WORK ITEM: Only a slice of the listing below is wanted. Retype the lines from the one containing "HC threonine 60" through the one containing "HC Gln34 bonds", exactly, both ends included.

DATA TO USE:
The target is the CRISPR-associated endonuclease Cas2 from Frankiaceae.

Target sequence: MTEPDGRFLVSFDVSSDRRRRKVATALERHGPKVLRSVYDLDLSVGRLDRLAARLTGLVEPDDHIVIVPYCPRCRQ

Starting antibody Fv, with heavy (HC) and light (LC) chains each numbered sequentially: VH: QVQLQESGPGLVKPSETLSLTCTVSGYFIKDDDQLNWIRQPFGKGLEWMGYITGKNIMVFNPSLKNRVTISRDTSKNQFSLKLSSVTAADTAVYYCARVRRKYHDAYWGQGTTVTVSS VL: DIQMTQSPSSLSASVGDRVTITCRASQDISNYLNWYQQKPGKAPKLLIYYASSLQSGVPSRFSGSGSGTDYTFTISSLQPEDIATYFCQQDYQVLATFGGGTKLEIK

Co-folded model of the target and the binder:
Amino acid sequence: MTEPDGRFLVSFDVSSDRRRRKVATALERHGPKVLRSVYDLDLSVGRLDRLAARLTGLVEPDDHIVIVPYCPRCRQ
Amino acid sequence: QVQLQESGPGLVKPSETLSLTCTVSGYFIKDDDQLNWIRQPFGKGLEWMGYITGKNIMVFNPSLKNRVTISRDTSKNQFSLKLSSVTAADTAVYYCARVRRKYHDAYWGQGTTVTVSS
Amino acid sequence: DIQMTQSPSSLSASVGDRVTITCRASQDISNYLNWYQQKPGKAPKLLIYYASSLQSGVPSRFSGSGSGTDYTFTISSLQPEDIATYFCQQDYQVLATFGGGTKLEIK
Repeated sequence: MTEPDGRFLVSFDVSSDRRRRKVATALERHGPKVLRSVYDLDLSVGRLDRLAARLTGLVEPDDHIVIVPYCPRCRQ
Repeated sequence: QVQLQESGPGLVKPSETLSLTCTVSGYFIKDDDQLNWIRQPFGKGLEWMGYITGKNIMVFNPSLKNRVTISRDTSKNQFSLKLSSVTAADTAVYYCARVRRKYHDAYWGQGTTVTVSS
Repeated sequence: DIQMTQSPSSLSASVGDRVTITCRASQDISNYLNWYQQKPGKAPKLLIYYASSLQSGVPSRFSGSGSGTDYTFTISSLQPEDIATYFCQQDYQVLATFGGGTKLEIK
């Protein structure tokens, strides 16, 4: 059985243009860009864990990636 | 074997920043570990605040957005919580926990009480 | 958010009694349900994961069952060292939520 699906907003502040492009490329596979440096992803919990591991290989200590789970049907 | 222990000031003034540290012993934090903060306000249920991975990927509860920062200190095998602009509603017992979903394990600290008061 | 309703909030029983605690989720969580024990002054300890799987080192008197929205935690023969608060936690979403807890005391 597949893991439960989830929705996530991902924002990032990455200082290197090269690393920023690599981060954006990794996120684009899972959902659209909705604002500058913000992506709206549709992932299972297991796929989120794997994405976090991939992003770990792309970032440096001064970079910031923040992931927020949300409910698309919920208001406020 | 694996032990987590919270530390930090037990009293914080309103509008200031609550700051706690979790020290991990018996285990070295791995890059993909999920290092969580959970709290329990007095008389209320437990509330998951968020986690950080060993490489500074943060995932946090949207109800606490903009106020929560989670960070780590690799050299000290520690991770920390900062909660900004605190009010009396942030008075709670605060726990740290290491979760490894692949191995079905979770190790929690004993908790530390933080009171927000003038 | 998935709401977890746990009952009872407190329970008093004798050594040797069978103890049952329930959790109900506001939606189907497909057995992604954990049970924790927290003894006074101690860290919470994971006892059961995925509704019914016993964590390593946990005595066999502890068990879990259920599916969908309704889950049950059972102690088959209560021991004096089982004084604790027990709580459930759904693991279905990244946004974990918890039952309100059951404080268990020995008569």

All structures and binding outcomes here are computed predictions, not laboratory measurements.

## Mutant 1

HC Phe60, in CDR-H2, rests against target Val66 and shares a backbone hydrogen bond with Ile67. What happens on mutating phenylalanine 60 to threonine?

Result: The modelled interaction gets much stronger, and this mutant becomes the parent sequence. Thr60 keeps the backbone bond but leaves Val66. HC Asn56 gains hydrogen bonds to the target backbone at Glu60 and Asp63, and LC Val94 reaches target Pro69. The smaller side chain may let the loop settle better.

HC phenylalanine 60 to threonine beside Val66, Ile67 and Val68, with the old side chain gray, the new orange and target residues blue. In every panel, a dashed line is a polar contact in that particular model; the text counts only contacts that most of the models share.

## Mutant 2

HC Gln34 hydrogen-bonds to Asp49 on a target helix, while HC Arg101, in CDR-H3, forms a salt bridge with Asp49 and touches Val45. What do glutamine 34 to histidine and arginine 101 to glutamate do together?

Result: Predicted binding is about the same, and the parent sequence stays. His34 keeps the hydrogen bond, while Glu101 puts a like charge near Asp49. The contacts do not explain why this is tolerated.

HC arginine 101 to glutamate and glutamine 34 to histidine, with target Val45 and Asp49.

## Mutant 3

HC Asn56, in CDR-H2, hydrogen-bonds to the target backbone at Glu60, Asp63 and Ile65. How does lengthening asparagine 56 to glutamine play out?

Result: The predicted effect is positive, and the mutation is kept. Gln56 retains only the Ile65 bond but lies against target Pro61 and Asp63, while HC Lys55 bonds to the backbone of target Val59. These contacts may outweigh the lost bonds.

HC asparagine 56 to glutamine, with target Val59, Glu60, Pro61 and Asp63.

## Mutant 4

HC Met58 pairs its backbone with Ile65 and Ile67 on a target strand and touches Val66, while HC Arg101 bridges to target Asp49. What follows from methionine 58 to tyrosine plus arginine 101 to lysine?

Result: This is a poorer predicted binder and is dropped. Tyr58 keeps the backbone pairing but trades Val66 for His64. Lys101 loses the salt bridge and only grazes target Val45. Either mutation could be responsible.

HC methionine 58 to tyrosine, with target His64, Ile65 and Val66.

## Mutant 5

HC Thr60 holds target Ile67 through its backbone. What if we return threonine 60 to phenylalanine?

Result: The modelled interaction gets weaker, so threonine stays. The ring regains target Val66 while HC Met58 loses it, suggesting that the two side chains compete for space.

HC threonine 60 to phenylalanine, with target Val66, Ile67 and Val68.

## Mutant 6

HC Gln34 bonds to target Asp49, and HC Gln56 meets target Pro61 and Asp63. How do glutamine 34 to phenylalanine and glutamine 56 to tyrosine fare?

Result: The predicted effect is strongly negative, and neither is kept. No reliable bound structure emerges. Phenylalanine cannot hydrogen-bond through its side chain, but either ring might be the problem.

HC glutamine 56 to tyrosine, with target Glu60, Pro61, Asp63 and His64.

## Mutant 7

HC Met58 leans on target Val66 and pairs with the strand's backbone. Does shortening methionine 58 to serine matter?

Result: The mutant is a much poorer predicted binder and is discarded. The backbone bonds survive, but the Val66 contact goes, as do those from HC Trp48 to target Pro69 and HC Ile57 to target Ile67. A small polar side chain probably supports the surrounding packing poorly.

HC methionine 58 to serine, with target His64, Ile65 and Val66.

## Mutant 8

YOUR SOLUTION:
HC threonine 60 to phenylalanine, with target Val66, Ile67 and Val68.

## Mutant 6

HC Gln34 bonds to target Asp49, and HC Gln56 meets target Pro61 and Asp63. How do glutamine 34 to phenylalanine and glutamine 56 to tyrosine fare?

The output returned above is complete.